Table of contents
- Trial overview
- Who can participate
- Trial phases and status
- What the trials measure
- Key trial details
- What these studies mean for patients
Trial overview
The clinical trials provided are studying Sebetralstat in people with hereditary angioedema type I or II.[1][2]
Both studies are interventional trials, which means patients receive the study treatment so researchers can observe the results.[1][2]
The main goal of these trials is to learn about safety, tolerability, and how well the treatment may work in different age groups.[1][2]
Who can participate
One study includes adolescent and adult patients with hereditary angioedema type I or II.[1]
The other study includes pediatric patients aged 2 to less than 12 years with hereditary angioedema type I or II.[2]
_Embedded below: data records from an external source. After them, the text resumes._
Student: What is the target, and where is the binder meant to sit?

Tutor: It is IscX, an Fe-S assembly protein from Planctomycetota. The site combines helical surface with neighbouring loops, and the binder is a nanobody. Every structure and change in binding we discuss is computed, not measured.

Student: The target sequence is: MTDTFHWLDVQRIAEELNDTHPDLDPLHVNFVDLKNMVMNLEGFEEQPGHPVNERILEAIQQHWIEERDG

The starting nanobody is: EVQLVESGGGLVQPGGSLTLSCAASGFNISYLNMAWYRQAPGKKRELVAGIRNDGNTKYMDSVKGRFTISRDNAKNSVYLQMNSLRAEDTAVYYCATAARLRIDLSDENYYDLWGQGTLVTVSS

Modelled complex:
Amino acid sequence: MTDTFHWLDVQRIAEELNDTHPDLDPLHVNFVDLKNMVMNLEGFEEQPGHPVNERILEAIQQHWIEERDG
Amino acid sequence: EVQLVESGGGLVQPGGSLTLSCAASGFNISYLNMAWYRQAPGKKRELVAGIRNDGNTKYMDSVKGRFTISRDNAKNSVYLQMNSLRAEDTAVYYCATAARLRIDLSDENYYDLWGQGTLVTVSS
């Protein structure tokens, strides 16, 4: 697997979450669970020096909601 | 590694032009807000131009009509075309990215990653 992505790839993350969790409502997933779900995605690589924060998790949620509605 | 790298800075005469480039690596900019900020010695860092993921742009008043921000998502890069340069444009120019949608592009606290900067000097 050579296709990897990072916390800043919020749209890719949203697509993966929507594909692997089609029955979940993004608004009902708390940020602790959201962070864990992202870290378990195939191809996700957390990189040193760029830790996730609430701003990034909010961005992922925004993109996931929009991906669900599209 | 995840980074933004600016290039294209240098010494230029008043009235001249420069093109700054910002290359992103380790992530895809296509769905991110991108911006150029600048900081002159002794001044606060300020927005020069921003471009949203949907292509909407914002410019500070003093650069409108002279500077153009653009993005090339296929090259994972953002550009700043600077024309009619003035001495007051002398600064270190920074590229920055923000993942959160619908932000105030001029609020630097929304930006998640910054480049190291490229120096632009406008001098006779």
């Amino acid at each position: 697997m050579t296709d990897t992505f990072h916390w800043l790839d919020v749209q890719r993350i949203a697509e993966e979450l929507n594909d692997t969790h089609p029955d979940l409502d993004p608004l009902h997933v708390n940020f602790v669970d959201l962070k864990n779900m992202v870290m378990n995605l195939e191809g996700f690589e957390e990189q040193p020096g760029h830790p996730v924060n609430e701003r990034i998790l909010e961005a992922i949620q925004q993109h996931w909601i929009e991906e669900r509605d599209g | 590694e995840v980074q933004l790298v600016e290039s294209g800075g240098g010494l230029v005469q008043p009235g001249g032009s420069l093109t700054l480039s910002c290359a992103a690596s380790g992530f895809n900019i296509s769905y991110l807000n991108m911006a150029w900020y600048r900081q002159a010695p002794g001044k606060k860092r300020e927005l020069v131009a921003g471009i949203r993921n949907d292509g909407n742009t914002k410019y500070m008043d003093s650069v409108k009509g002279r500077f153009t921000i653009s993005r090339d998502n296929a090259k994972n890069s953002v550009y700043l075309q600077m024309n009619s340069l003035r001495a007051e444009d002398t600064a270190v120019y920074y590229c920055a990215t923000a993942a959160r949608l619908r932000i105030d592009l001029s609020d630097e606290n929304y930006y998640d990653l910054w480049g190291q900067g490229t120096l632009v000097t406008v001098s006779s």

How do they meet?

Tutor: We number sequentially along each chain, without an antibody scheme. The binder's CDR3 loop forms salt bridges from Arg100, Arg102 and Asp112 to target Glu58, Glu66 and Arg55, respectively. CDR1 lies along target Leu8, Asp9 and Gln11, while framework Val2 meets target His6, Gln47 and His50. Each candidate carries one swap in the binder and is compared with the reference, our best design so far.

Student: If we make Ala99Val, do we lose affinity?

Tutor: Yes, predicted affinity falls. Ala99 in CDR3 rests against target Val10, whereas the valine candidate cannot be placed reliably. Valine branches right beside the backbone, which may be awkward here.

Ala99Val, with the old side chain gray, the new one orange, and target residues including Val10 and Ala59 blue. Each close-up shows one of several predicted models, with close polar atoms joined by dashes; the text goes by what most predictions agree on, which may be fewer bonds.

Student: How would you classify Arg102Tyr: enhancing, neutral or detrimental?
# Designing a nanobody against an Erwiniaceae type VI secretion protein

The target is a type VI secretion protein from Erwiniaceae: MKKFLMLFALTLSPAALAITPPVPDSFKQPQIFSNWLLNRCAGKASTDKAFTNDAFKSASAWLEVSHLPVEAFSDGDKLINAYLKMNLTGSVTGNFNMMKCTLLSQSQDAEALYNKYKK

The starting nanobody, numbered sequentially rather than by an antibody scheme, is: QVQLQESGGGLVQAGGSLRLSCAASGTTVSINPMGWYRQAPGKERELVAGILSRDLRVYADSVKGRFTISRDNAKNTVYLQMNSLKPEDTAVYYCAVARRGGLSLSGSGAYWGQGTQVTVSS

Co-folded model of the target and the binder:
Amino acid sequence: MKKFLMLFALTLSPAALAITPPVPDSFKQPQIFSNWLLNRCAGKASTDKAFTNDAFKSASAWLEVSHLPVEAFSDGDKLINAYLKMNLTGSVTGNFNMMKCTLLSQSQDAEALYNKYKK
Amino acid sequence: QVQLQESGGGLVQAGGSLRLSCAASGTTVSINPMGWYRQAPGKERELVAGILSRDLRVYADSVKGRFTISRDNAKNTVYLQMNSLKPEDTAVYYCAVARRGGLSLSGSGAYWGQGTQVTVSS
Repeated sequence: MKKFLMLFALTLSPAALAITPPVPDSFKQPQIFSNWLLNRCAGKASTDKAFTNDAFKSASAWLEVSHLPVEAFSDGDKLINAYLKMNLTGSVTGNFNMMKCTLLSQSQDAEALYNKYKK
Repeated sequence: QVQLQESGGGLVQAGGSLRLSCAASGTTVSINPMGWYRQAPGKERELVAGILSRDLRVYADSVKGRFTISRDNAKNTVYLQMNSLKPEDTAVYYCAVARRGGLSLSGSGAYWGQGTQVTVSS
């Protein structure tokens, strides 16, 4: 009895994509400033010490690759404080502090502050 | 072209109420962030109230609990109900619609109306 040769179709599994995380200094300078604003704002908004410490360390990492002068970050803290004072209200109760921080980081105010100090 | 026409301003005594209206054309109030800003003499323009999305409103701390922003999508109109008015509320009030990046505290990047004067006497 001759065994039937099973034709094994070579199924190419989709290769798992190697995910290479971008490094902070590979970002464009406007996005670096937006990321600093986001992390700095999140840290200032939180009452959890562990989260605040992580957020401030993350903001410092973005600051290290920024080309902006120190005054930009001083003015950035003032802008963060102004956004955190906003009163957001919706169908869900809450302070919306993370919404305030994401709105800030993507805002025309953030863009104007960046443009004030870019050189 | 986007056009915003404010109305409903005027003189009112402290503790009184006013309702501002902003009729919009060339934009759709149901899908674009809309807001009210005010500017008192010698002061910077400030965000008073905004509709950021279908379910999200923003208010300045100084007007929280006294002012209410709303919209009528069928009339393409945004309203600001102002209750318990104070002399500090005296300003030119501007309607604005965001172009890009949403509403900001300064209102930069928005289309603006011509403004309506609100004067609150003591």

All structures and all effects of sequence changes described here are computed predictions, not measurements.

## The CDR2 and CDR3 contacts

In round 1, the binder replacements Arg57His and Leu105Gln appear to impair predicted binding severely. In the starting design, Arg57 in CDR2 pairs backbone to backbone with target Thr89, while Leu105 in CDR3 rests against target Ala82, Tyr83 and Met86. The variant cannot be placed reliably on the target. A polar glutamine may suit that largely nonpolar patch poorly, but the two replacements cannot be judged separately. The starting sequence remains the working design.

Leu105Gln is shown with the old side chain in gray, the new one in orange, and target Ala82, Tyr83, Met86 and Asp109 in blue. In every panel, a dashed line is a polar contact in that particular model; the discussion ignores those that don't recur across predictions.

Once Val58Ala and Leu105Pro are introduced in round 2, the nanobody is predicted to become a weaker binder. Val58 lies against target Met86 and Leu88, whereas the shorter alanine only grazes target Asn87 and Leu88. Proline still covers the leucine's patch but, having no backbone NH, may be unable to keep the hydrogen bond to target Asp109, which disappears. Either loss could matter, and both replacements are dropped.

This means the trials are looking at both older patients and younger children, but they are still focused on the same condition.[1][2]
Trial phases and status
Both trials are Phase 3 studies, which are later-stage clinical trials that usually involve more patients than early studies.[1][2]
NCT05505916 is listed as authorised and plans to include 150 patients.[1]
NCT06467084 is listed as completed and included 48 patients.[2]
What the trials measure
The long-term study measures the number and percentage of patients with adverse events, serious adverse events, and adverse events that caused treatment to stop early.[1]
It also measures laboratory results and vital signs at scheduled visits to check patient safety over time.[1]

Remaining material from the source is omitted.